Now that we have $\lambda = -2$, we need to use the other conditions, $\Delta_1=0$, $\Delta_2=0$, or $\Delta_3=0$, to find $\mu$. Since the problem states that the system has infinitely many solutions, all these determinants must be zero. We only need to set one of them to zero to find $\mu$. Let's choose $\Delta_3 = 0$.

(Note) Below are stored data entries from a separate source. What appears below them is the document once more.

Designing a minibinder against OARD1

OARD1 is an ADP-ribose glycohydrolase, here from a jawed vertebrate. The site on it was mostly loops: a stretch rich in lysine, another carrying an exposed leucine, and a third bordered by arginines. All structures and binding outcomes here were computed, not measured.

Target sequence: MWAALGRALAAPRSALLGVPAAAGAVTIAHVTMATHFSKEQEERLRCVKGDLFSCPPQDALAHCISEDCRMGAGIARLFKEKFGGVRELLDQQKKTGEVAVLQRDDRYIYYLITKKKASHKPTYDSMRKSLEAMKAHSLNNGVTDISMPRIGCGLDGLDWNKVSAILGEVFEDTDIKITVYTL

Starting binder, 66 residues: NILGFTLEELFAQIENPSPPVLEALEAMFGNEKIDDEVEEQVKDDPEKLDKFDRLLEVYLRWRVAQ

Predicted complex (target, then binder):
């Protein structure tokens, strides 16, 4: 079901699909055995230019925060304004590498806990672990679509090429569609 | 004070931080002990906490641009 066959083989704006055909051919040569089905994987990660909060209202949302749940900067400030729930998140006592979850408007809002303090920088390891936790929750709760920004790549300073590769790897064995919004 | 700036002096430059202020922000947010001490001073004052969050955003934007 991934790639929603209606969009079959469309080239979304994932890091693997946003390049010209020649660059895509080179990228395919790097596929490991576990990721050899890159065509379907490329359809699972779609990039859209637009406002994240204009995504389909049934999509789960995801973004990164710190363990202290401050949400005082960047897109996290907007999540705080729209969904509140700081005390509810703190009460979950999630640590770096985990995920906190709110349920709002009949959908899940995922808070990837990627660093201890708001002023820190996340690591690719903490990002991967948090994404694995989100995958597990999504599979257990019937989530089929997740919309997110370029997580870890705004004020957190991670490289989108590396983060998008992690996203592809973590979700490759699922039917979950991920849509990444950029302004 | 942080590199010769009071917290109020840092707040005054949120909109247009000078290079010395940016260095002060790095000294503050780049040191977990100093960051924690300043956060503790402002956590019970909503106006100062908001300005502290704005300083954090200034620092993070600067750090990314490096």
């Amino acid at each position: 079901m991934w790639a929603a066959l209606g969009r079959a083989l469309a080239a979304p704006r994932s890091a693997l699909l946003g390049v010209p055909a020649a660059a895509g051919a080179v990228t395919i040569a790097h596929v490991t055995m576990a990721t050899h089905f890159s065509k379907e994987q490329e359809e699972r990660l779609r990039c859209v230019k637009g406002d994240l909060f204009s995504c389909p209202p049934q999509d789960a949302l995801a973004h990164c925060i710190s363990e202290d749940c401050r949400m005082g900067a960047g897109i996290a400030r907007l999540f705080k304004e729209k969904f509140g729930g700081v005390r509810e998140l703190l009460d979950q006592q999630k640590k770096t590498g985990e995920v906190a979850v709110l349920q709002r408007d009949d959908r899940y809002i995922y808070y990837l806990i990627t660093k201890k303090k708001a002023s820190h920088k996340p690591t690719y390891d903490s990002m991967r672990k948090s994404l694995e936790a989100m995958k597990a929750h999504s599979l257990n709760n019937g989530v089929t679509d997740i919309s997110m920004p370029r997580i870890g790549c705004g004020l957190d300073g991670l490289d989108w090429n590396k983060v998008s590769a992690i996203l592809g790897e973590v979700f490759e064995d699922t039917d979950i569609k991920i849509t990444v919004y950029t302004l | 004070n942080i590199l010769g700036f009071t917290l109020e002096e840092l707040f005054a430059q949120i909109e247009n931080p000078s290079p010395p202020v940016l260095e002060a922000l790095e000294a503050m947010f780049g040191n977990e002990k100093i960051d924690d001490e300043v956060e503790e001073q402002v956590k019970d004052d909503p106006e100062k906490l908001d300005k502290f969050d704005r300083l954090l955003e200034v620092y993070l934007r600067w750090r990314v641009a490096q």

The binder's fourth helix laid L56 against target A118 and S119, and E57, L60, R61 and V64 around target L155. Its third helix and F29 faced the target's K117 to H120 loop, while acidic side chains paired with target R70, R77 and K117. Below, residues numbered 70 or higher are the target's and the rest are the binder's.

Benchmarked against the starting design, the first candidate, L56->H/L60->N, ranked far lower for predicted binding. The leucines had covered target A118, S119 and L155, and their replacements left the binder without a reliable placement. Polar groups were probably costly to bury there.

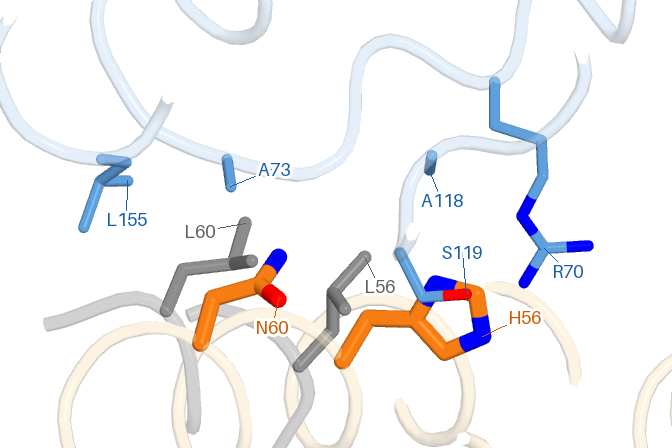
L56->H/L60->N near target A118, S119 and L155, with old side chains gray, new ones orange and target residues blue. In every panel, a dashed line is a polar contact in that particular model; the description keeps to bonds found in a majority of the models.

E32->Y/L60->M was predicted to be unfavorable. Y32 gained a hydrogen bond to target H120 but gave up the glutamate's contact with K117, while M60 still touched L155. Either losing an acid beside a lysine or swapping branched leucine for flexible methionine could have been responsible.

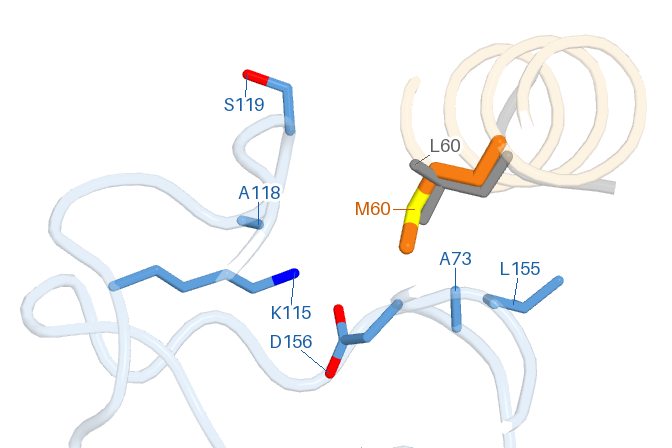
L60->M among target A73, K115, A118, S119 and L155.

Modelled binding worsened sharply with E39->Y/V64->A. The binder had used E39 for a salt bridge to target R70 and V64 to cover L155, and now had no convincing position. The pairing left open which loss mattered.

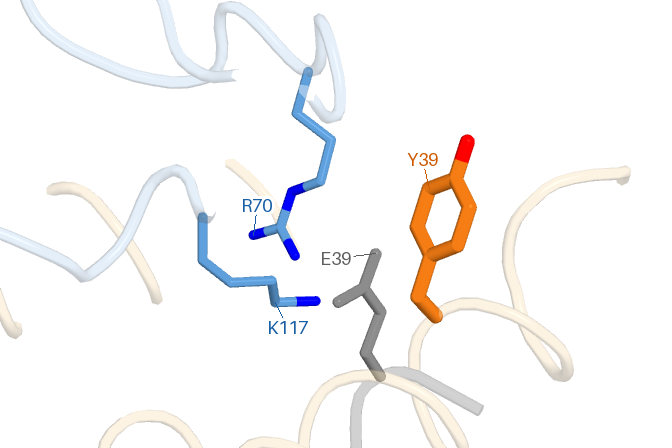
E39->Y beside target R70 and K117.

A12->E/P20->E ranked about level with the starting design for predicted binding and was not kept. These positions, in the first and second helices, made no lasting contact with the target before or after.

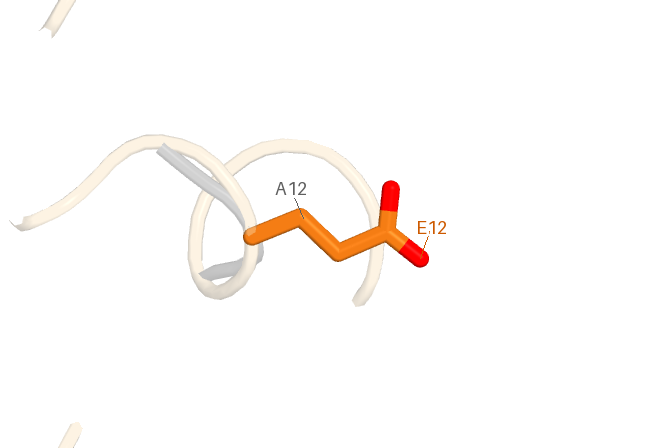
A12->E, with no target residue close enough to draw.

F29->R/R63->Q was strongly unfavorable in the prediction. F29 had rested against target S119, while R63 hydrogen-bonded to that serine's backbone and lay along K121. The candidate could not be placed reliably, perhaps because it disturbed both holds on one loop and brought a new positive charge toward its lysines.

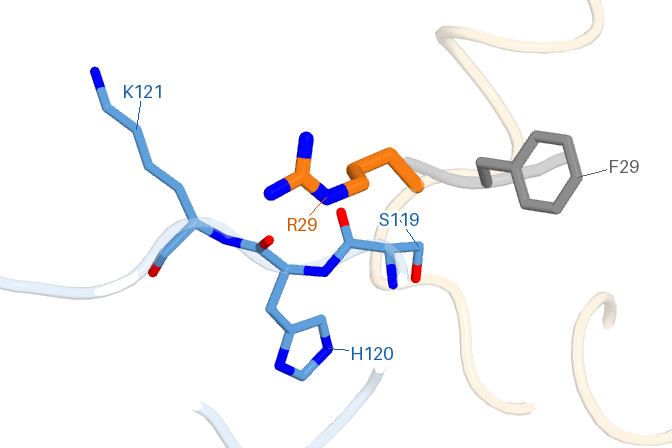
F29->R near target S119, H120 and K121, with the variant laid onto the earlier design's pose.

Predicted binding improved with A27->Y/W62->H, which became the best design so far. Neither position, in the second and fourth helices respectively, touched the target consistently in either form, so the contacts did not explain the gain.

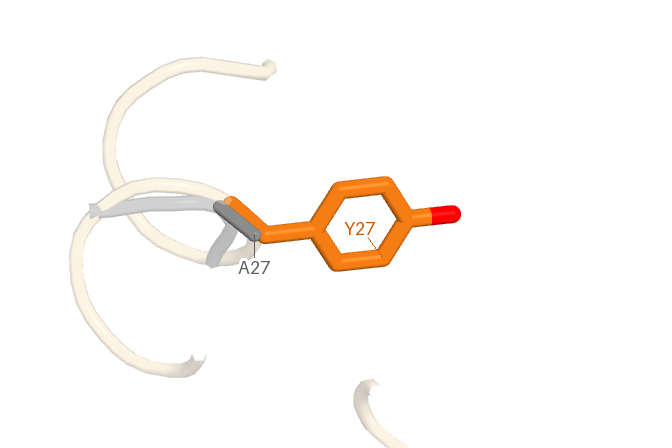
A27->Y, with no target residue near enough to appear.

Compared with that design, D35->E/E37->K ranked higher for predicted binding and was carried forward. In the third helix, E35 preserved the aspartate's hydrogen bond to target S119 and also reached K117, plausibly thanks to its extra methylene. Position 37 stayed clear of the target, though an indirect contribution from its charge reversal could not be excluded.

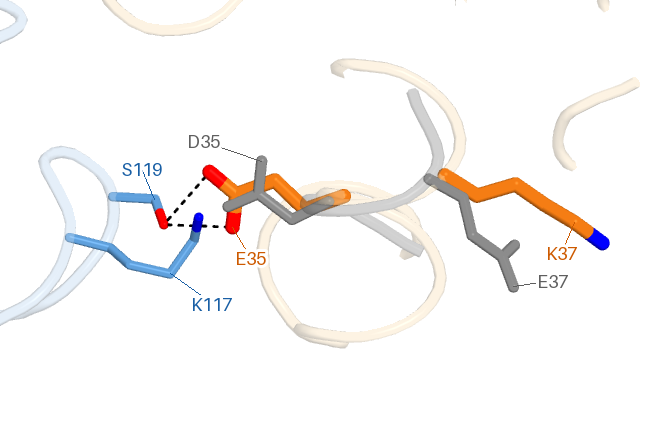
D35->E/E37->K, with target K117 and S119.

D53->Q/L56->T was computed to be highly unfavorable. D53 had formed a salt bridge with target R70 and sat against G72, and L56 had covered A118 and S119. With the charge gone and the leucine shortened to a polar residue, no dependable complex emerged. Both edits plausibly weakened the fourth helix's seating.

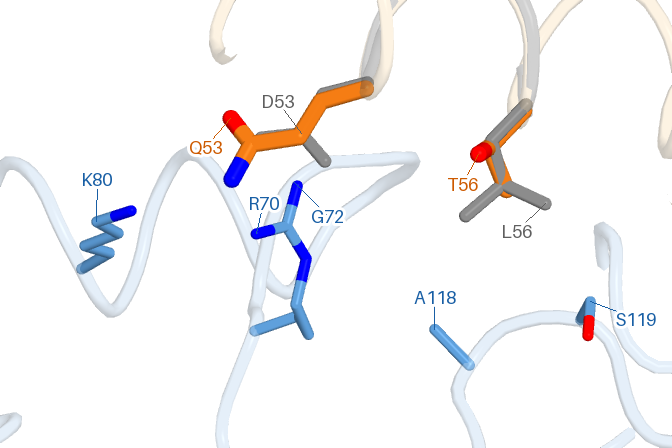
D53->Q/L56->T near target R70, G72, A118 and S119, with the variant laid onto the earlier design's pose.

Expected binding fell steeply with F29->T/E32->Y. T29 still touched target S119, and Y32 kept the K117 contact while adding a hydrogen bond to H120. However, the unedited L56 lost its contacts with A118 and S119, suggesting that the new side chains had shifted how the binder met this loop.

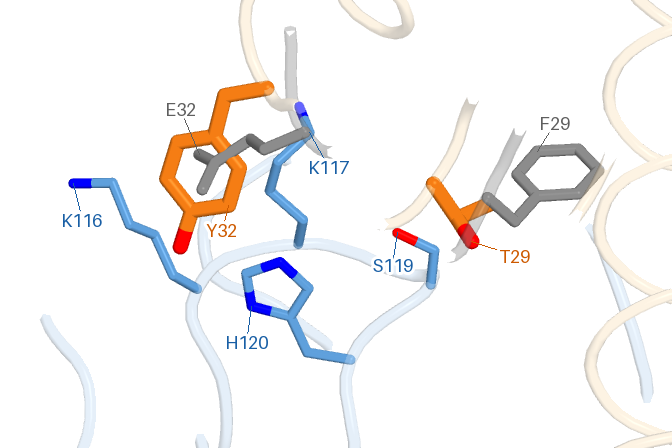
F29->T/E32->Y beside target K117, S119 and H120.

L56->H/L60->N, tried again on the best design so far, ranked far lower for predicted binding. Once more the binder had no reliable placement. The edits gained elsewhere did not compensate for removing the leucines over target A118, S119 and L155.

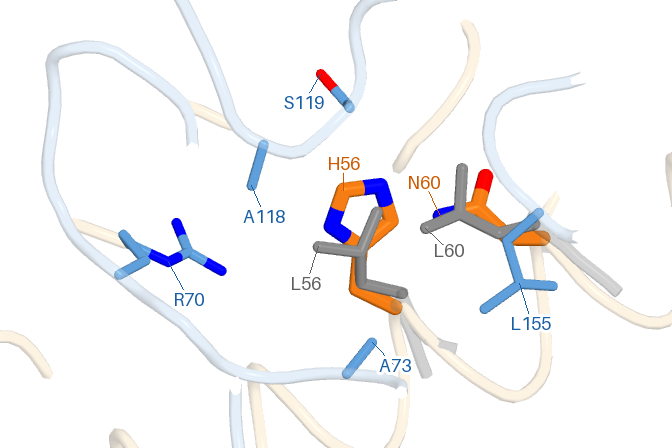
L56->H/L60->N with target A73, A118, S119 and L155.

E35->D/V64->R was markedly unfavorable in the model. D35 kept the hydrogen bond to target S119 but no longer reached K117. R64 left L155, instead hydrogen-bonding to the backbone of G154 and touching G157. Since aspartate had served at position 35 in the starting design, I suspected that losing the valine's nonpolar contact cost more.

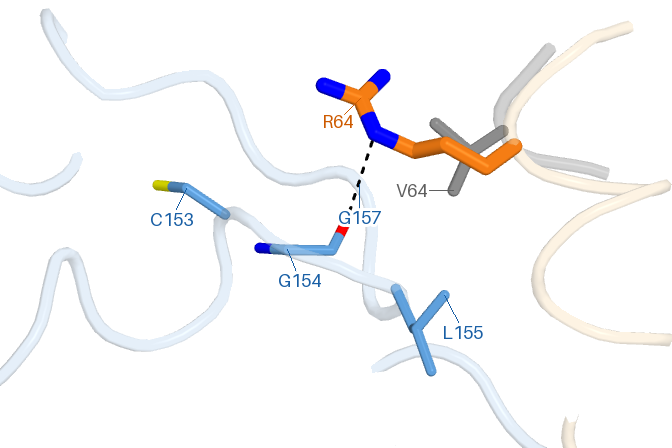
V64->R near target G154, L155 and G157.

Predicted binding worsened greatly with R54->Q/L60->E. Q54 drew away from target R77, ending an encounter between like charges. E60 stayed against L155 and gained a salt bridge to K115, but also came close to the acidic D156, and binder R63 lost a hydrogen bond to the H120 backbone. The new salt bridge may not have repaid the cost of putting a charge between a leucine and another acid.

First, we form $\Delta_3$ by replacing the third column of the coefficient matrix $A$ with the constant vector $B$. We also substitute the value of $\lambda=-2$ into the matrix: $\Delta_3 = \begin{vmatrix} 11 & 1 & -5 \\ 2 & 3 & 3 \\ 8 & -19 & \mu \end{vmatrix}$ Now, we set $\Delta_3 = 0$ and solve for $\mu$. Let's expand along the third column to directly involve $\mu$: $\Delta_3 = (-5) \cdot \text{cofactor}(1,3) + (3) \cdot \text{cofactor}(2,3) + (\mu) \cdot \text{cofactor}(3,3)$ $\Delta_3 = -5 \begin{vmatrix} 2 & 3 \\ 8 & -19 \end{vmatrix} - 3 \begin{vmatrix} 11 & 1 \\ 8 & -19 \end{vmatrix} + \mu \begin{vmatrix} 11 & 1 \\ 2 & 3 \end{vmatrix}$ $\Delta_3 = -5((2)(-19) - (3)(8)) - 3((11)(-19) - (1)(8)) + \mu((11)(3) - (1)(2))$ $\Delta_3 = -5(-38 - 24) - 3(-209 - 8) + \mu(33 - 2)$ $\Delta_3 = -5(-62) - 3(-217) + \mu(31)$ $\Delta_3 = 310 + 651 + 31\mu$ $\Delta_3 = 961 + 31\mu$ For infinitely many solutions, we must have $\Delta_3 = 0$: $961 + 31\mu = 0$ $31\mu = -961$ $\mu = \frac{-961}{31}$ $\mu = -31$ So, we have found the value of $\mu = -31$.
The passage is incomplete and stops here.